**EXERCISE OBJECTIVE:** Lines, not repeats, are what count: give the number of lines below that hold "those", and nothing more.
[[ PROVIDED MATERIAL open ]]
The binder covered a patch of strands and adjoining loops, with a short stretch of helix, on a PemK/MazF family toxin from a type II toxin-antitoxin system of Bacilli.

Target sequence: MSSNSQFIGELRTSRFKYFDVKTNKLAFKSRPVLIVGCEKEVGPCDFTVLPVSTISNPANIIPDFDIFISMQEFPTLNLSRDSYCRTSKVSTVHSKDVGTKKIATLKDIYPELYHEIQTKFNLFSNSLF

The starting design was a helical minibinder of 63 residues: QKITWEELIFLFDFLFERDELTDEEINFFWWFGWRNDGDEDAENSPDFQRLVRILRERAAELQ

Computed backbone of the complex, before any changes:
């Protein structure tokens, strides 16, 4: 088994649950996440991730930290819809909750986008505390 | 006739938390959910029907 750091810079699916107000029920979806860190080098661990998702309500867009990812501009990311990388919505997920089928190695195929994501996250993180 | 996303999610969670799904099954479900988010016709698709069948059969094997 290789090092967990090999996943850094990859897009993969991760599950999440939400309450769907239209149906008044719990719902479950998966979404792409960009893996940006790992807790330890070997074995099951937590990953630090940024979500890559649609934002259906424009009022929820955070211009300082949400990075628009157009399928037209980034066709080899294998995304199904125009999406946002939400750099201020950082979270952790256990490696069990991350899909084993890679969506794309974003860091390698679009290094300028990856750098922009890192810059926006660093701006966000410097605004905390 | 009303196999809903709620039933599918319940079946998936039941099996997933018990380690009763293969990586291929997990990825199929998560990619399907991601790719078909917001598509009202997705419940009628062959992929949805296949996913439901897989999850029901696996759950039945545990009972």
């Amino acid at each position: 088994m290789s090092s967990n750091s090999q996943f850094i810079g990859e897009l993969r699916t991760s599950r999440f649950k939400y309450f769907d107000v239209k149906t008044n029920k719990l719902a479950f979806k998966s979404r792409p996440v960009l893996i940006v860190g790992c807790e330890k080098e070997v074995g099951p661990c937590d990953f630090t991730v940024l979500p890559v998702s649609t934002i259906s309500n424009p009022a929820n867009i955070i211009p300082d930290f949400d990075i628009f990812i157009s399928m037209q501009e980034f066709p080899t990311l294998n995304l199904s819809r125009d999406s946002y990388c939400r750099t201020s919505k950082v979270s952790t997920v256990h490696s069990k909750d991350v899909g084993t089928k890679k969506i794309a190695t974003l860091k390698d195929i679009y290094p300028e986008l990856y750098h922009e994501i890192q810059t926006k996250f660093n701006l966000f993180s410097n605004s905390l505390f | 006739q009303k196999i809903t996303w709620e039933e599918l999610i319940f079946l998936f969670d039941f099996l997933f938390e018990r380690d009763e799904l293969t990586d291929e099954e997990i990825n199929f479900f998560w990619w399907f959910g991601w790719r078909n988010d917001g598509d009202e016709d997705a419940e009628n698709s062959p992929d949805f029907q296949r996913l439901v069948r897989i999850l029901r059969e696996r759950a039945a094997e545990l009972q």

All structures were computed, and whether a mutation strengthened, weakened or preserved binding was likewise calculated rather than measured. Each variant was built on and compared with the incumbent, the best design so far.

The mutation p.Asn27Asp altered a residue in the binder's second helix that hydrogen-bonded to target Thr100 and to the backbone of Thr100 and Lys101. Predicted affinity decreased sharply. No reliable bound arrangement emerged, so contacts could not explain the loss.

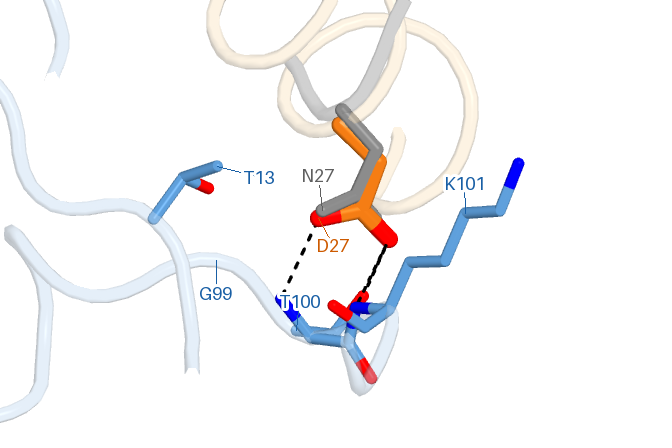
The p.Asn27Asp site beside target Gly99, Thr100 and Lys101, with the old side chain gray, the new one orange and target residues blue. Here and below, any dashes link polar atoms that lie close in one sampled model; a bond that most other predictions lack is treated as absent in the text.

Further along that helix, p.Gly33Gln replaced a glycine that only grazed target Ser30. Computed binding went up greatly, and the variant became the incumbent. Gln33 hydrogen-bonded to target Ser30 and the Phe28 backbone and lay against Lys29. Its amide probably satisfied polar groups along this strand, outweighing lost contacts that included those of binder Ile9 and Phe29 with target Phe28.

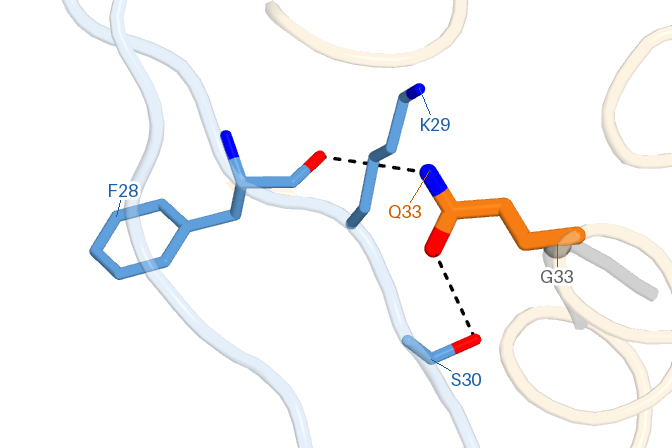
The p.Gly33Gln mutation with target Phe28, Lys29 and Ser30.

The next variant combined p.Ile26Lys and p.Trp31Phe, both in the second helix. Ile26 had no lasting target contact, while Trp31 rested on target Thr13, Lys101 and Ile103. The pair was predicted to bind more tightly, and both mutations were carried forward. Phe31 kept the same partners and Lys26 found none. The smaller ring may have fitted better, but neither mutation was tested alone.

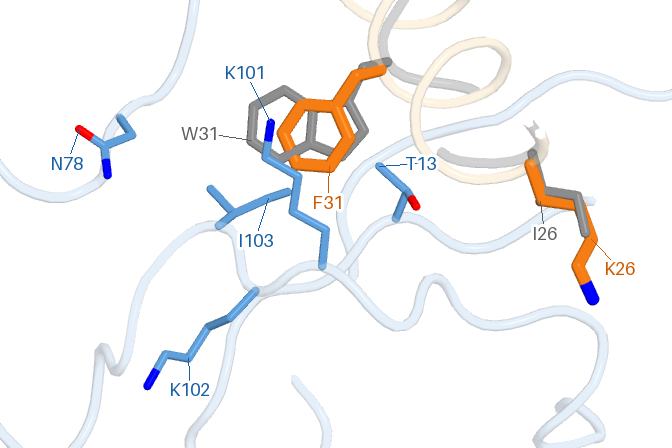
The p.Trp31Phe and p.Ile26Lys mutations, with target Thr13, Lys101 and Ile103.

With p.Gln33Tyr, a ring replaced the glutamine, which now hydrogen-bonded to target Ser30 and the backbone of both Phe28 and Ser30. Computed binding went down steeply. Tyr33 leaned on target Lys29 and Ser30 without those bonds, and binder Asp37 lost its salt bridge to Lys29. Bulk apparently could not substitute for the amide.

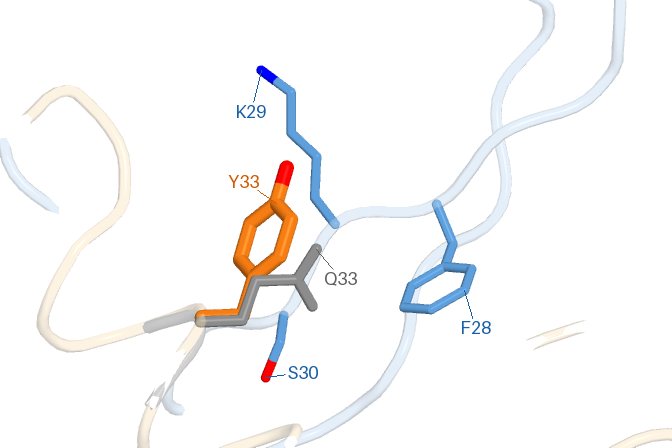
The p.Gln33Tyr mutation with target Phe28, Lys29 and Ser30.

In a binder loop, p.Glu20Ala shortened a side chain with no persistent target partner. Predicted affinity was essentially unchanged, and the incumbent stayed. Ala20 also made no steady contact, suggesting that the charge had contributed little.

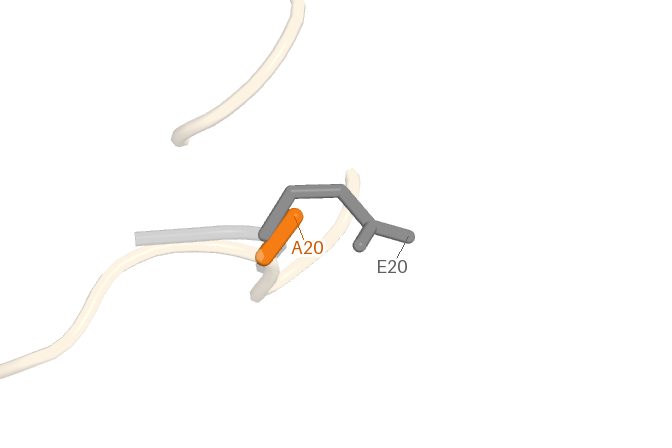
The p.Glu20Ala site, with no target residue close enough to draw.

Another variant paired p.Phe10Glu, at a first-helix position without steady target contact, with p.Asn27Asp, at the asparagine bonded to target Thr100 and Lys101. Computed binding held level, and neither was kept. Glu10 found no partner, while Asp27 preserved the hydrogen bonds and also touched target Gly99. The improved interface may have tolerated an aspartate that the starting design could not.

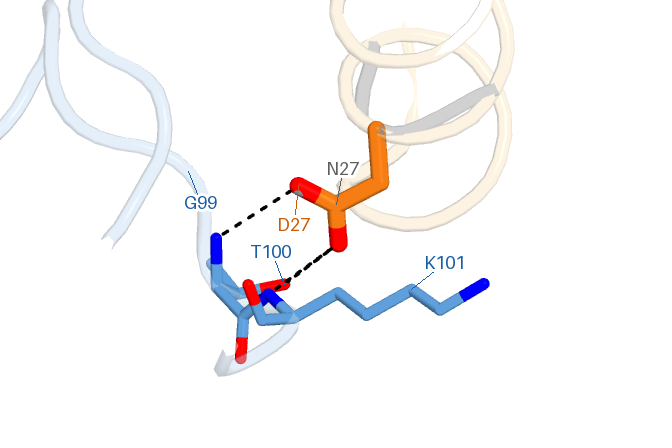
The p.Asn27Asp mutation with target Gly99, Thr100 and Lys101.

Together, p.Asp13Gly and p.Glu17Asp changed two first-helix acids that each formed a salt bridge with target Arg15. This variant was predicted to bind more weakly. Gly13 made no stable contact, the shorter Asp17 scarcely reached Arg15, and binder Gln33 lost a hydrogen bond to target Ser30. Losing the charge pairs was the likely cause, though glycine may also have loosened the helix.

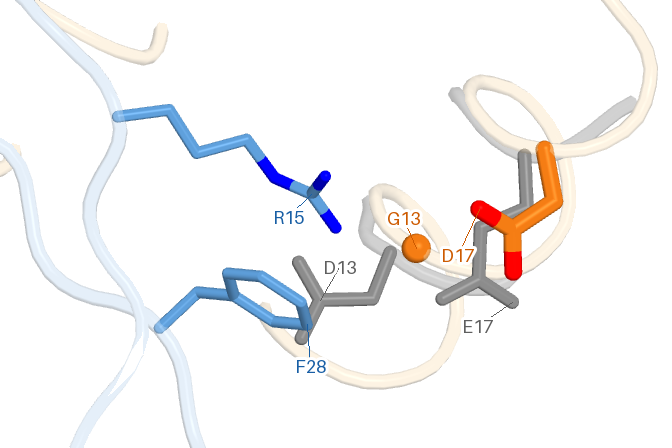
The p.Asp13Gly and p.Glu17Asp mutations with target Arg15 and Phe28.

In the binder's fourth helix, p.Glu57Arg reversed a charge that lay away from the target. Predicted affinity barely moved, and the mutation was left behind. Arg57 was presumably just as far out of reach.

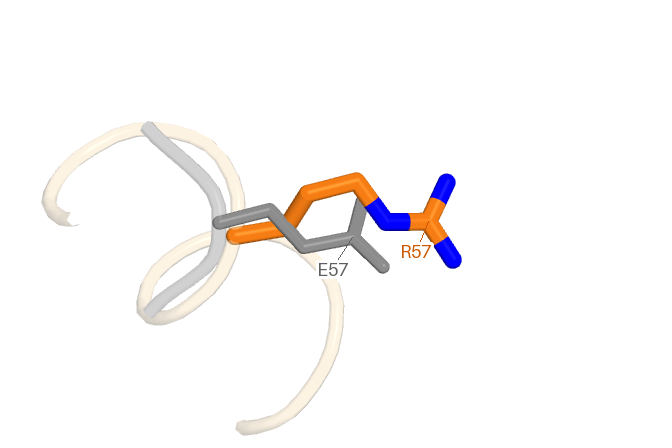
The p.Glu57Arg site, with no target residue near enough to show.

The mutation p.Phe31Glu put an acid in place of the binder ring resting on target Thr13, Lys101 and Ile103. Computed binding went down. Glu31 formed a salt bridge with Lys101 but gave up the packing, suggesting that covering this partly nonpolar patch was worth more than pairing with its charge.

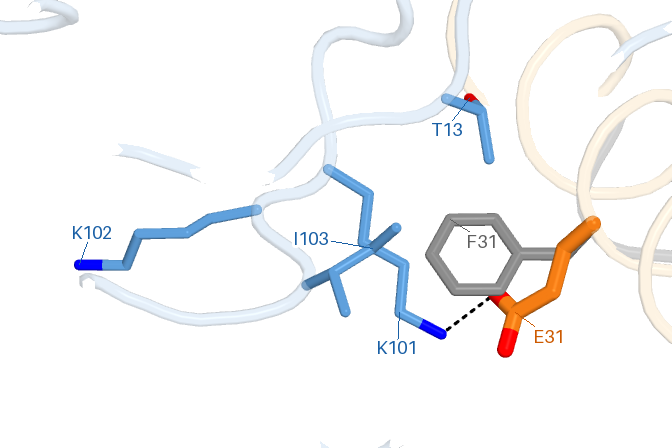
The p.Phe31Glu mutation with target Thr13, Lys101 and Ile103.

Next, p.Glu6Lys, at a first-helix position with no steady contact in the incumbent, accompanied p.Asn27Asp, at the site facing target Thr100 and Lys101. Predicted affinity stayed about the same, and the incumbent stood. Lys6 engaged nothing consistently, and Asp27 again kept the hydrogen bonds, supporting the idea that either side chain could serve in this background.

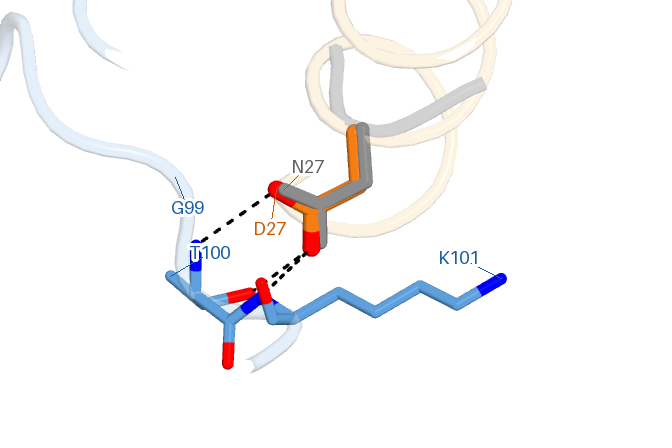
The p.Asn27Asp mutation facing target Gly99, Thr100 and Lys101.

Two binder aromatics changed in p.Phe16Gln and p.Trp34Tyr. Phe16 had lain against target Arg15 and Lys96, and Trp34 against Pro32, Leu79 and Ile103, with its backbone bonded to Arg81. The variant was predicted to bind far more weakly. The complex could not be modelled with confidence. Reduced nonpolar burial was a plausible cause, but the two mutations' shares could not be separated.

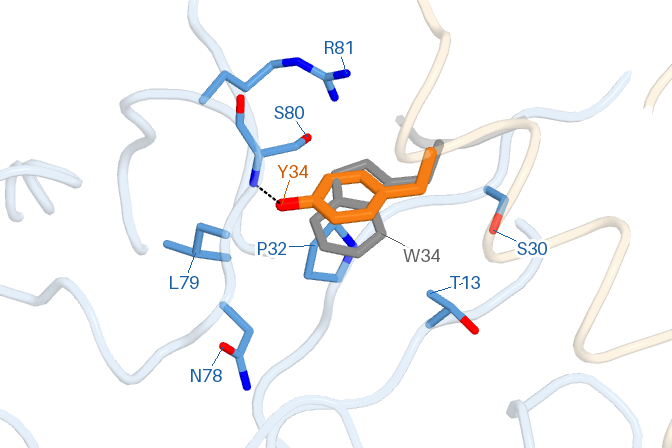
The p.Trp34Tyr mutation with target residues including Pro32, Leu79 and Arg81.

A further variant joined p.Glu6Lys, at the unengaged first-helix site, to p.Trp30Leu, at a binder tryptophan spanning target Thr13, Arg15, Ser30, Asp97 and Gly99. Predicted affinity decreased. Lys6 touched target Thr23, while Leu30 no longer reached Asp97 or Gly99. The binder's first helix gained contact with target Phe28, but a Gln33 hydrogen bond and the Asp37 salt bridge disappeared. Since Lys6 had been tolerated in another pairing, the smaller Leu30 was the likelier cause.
[[ PROVIDED MATERIAL closed ]]
[[ PROVIDED MATERIAL open ]]
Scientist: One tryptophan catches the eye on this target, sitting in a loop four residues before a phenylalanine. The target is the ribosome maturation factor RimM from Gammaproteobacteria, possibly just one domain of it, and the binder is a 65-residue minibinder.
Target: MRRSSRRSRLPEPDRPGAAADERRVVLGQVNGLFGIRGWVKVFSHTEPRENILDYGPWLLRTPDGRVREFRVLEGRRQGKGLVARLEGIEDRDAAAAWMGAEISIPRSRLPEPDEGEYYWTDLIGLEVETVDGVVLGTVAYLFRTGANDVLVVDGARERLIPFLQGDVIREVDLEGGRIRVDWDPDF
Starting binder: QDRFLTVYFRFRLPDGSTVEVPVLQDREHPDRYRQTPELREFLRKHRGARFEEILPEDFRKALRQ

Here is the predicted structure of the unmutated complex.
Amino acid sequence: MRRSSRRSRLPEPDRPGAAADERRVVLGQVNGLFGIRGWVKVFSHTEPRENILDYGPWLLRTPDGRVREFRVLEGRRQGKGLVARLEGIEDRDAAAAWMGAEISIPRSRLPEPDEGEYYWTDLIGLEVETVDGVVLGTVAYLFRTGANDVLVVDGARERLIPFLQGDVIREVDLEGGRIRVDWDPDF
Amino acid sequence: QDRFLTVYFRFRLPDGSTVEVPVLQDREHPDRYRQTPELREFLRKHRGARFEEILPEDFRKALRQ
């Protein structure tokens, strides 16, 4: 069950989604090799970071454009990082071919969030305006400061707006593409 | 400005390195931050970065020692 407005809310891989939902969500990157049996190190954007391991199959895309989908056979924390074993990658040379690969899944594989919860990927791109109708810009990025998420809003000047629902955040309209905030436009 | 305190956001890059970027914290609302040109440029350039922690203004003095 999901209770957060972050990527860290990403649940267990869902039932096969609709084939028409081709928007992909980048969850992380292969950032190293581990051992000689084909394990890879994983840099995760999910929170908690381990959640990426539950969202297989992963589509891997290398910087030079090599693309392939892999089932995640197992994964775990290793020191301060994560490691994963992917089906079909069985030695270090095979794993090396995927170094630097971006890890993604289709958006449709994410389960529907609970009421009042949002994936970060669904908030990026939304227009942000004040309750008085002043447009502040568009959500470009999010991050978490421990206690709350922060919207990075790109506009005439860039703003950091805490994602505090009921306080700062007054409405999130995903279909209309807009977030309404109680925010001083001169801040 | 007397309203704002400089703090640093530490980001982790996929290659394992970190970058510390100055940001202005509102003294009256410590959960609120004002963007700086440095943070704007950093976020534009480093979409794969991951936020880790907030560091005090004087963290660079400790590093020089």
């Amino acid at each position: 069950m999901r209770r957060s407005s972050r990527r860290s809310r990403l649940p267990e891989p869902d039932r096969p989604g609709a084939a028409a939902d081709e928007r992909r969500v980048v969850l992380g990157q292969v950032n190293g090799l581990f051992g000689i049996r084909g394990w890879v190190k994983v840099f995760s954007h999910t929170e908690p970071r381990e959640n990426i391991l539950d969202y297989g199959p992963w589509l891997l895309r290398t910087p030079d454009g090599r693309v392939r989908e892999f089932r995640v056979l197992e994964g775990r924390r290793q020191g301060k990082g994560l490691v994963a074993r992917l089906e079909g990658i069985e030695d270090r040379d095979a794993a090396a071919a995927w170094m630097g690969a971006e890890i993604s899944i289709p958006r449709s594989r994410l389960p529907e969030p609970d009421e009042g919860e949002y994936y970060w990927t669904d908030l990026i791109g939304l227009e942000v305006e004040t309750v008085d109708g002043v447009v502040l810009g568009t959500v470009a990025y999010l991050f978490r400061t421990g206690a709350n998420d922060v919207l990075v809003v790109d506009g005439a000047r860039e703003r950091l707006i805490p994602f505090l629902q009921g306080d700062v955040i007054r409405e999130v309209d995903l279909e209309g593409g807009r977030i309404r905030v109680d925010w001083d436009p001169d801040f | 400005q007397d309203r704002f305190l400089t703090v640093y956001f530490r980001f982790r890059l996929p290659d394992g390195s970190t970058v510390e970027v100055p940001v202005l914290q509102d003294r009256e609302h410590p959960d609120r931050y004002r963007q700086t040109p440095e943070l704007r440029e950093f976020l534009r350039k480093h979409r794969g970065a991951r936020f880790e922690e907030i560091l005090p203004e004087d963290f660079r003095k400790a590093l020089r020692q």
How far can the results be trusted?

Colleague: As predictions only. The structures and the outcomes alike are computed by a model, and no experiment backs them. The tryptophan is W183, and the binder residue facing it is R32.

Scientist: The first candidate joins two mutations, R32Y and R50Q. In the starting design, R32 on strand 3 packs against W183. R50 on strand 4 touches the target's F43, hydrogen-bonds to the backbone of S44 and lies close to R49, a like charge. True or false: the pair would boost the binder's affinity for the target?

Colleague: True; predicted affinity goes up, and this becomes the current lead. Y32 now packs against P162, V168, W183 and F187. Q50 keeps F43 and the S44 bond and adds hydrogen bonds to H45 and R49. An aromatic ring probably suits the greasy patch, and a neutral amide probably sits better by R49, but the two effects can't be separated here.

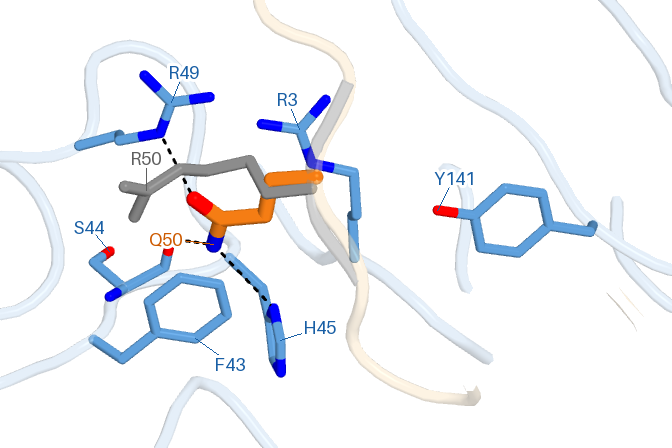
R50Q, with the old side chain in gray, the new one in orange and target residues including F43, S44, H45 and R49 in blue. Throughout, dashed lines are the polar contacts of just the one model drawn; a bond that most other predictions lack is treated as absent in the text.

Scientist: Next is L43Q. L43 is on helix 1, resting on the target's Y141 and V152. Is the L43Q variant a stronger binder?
[[ PROVIDED MATERIAL closed ]]
**OUTPUT FOR THIS TASK:** 2